Recall NewmanOpponents of a $5.2 billion increase in California's gasoline and automobile registration taxes will likely have a chance to fight back at the ballot box. The state Court of Appeal on Monday granted an emergency petition shutting down an effort by California Democrats to protect state Senator Josh Newman (D-Fullerton) from a recall election.

The Howard Jarvis Taxpayers Association kicked off the effort to fire Newman, who narrowly won election to represent a historically Republican district in Orange County and parts of southern Los Angeles County. Newman voted for the bill raising the gas tax by 12 cents per gallon and boosting the annual vehicle registration fee of $53 to a maximum of $175 per year.
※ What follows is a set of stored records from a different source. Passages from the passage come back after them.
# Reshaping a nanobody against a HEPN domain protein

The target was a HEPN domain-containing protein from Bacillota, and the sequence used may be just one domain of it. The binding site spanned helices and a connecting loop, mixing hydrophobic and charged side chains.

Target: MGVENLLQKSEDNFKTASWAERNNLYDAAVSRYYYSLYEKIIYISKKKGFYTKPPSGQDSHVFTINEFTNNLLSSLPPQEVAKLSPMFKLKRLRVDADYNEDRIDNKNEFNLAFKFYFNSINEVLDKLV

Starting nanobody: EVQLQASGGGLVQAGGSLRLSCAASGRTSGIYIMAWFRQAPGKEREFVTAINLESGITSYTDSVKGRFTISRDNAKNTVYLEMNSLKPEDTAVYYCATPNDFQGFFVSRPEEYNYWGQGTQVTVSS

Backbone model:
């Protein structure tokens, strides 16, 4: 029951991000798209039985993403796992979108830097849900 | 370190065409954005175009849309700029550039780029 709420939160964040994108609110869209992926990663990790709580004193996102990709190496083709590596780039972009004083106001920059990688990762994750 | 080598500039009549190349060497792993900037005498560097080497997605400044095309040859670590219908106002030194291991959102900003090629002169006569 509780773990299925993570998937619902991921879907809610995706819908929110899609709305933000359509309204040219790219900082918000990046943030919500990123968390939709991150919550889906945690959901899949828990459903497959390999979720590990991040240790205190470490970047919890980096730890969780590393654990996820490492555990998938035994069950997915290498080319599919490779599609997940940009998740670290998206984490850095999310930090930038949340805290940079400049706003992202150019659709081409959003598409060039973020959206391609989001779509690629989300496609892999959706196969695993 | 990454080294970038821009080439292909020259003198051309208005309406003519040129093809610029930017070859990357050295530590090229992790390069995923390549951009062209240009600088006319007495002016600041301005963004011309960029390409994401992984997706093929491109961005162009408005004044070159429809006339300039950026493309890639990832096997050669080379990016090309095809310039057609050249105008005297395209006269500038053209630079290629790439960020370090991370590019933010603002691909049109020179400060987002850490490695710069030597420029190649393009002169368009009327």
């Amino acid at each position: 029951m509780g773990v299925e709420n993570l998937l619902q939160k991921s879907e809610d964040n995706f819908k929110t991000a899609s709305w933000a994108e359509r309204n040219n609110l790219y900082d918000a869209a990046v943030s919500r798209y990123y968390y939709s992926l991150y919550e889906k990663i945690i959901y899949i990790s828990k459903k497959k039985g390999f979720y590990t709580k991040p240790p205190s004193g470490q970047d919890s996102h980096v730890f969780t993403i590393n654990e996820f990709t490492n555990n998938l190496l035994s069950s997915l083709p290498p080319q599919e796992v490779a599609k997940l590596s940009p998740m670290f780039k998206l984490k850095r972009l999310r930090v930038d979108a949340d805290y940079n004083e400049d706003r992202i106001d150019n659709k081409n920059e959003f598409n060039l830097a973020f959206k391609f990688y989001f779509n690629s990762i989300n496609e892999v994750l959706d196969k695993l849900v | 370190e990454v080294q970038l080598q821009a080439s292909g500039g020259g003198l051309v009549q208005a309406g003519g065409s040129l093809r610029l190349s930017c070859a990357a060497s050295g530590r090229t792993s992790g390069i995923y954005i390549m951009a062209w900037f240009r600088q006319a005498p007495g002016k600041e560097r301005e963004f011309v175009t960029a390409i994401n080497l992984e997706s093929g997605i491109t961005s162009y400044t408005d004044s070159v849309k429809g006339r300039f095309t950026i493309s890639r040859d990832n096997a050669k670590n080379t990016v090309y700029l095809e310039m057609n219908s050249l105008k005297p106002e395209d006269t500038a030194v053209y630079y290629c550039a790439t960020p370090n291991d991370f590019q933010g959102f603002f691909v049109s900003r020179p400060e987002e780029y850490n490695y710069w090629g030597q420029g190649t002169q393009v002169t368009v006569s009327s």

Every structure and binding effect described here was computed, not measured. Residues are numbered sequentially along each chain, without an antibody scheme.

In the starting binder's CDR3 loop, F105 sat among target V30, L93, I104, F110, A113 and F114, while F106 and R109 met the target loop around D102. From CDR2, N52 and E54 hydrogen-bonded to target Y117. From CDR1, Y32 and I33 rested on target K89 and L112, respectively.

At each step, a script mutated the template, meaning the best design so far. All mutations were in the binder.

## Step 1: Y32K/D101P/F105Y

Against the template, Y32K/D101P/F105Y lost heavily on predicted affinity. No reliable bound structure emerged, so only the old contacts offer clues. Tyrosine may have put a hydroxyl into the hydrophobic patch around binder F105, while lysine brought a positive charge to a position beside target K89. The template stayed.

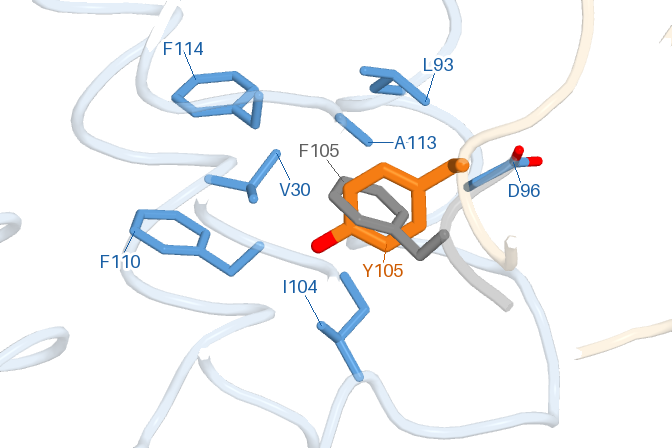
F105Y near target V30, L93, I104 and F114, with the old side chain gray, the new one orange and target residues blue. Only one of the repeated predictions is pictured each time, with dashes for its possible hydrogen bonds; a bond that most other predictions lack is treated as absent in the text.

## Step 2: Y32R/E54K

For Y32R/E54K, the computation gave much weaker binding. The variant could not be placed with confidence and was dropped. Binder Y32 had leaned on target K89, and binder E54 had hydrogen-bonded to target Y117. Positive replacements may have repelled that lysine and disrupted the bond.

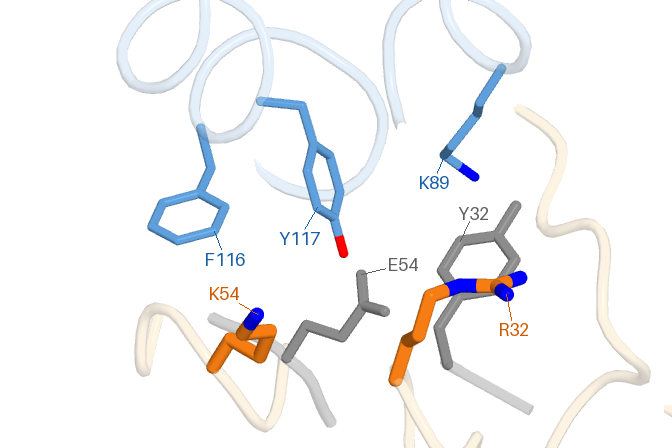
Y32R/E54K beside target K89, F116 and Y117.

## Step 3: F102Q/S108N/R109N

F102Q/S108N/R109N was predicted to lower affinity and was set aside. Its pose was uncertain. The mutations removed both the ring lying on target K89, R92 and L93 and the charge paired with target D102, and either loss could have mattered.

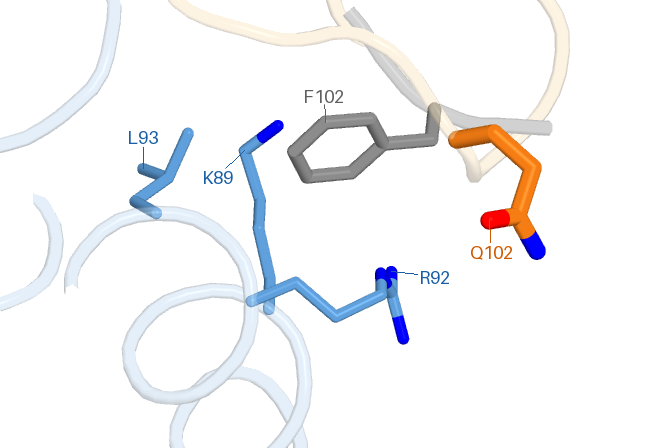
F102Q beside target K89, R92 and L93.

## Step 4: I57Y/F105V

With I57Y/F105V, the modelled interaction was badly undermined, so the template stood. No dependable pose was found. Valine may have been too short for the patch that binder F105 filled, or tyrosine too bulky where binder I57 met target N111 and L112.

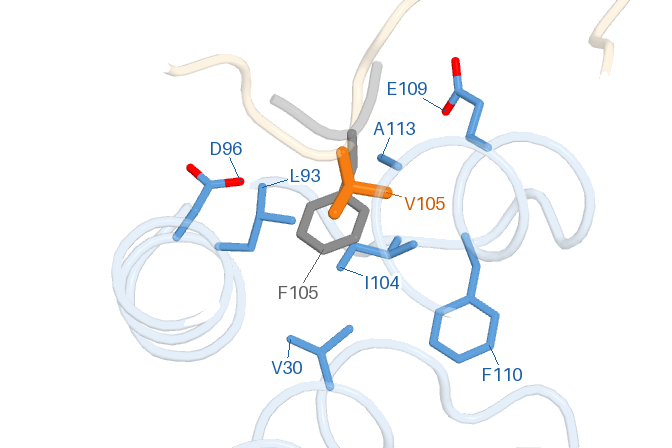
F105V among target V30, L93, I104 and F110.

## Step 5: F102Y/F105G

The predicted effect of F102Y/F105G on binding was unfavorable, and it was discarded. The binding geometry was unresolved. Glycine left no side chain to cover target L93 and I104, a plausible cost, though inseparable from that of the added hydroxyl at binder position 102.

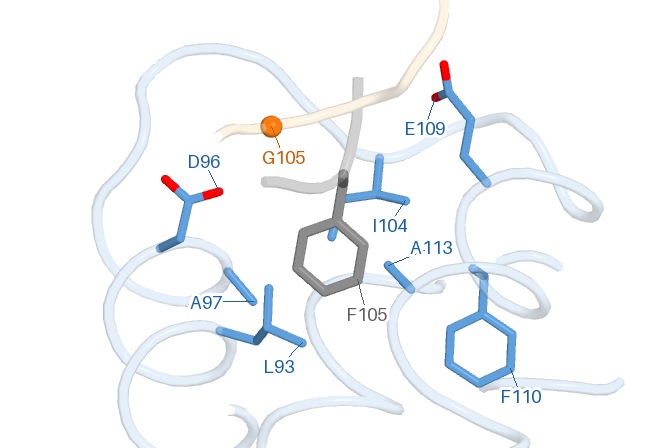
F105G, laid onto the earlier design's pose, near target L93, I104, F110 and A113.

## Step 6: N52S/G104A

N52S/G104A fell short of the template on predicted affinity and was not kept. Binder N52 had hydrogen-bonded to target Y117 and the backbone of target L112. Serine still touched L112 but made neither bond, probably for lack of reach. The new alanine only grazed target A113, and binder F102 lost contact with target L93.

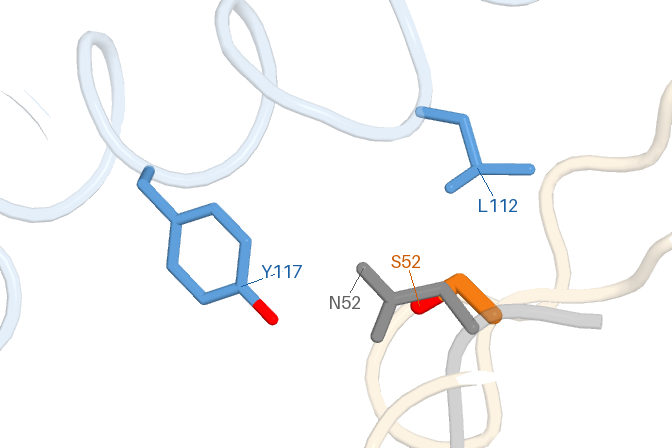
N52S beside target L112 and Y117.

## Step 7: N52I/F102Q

All of the taxes will automatically rise every year according to the inflation rate. Republicans gathered 87,844 signatures to on a petition calling a vote on whether Newman should be kicked out of office over his tax vote.

"Coastal elites don't care how much the cost of gas is -- most don't even bother looking at the price -- but working Californians do," Howard Jarvis Taxpayers Association president Jon Coupal wrote. "A recall election will make Newman explain to the voters of his district why he voted against their interests."

State Democrats hold legislative supermajorities and occupy the governor's mansion. They moved quickly to protect Newman by enacting Senate Bill 96, which makes recall petition efforts far more difficult to pull off. Among other things, the law allows election officials to delay the petition process for more than a year. The taxpayer advocacy group filed suit to block the new law, saying it was a clear-cut violation of due process to change the rules in the middle of a recall effort that began within 33 days of Newman's vote to raise the gas tax.

"Assuming that the election is postponed until June 2018, Senator Newman will be able to vote on thousands of bills heard in the second year of the biennium session instead of his replacement -- in other words, the legislature will have won and the people will have lost," attorney Thomas W. Hiltachk explained to the court.

The appellate court was sympathetic enough to stay the effect of the recall law changes pending further proceedings. The court, however, pointed out that it has no opinion on a case filed by Newman supporters seeking to have the voter petition nullified.

"The recall will inject more divisiveness into our politics and do nothing to reduce traffic, help public schools, or create jobs," Senator Newman's campaign website states.